Date of Award

Spring 5-14-2022

Document Type

Thesis

Degree Name

Master of Science (MS)

Department

Chemistry

First Advisor

Dr. Ram K. Gupta

Second Advisor

Timothy Dawsey

Third Advisor

Dr. Charles Neef

Fourth Advisor

Dr. John Franklin

Keywords

polymer, rigid polyurethane, bio-based, rigid polyurethane foam, vegetable oil polyol, thermal stability

Abstract

Rigid polyurethane foams (RPUF), heavily utilized in construction, refrigeration, and the automotive industries, are a significant class of polyurethanes. They can substantially enhance energy efficiency by improving thermal insulation. However, the application of petrochemical sources in polyurethane has raised environmental concerns.

Such concerns call for the development and application of new bio-based polyurethanes to potentially reduce humanity's over-reliance on nonrenewable sources.

In this work, corn oil-based polyol was synthesized via popularized thiol-ene reaction. The obtained polyol was characterized by wet chemistry methods, spectroscopic evaluations, and chromatography.

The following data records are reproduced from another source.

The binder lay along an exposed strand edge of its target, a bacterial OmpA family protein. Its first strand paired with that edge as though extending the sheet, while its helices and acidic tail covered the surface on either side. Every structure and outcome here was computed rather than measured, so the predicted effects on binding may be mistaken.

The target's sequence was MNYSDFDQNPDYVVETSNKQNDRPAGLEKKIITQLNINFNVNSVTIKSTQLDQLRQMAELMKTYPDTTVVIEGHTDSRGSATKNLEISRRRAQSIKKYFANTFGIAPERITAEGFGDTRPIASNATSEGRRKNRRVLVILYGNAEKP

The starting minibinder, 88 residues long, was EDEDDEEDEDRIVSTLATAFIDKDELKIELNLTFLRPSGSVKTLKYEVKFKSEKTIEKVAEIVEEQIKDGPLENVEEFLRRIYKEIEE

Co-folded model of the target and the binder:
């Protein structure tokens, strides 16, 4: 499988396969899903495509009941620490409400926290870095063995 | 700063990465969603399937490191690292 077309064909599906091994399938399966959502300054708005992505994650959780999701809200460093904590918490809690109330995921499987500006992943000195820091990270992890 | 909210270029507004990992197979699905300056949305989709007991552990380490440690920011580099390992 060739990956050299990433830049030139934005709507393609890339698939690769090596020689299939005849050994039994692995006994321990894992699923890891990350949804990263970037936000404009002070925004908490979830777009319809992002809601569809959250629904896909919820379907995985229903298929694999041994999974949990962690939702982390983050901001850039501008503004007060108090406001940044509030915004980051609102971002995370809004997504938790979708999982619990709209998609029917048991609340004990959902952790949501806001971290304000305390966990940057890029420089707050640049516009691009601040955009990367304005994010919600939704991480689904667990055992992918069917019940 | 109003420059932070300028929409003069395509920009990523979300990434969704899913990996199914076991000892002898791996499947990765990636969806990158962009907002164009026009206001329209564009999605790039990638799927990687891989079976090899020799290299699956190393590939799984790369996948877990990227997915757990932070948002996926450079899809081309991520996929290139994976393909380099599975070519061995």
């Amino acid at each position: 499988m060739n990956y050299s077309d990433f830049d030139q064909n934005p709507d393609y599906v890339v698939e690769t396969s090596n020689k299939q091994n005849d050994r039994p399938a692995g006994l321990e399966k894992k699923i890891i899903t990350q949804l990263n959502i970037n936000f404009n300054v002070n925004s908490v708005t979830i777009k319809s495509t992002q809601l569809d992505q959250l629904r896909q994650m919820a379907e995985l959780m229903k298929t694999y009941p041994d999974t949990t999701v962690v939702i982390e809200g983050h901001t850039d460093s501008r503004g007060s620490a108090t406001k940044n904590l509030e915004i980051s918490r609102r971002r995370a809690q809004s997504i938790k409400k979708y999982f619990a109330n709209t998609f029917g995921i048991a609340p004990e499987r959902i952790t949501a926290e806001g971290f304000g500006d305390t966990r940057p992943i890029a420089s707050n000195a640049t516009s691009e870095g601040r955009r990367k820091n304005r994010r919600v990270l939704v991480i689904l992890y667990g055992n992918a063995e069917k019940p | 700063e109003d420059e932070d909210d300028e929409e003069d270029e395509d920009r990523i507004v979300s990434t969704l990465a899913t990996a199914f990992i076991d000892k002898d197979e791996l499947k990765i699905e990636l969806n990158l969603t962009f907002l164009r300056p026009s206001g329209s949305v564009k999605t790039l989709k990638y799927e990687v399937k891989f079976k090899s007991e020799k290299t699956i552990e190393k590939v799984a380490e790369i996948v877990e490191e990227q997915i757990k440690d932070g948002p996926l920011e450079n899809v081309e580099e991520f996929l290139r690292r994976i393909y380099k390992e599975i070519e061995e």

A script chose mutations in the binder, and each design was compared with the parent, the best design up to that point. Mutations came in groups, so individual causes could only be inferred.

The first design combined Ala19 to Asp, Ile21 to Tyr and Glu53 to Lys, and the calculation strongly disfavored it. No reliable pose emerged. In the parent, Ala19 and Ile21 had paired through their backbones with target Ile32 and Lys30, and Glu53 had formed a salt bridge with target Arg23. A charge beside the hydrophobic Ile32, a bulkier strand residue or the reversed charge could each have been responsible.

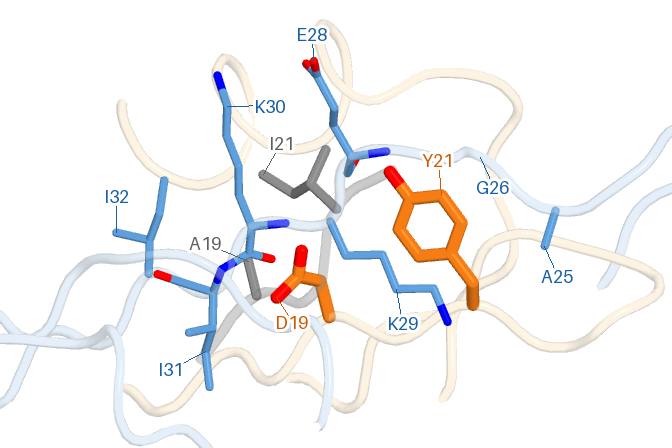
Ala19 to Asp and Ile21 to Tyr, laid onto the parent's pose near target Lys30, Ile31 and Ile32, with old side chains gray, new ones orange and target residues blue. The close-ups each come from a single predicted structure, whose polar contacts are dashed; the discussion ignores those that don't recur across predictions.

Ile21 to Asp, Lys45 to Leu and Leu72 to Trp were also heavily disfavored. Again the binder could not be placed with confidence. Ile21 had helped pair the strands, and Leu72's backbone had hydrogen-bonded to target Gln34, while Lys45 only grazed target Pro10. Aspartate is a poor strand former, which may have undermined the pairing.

Non-halogenated flame retardants of cost-effective and environmentally friendly nature were incorporated into the polyurethane foams to improve their applicability. These flame-retardants, aluminum hypophosphite (AHP), expandable graphite (EG), and melamine phosphate (MP), provided rigid polyurethane foams with resistance to ignitions, as RPUFS are otherwise intrinsically flammable. Experimentally, physicomechanical and flammability properties of polyurethane foams were evaluated.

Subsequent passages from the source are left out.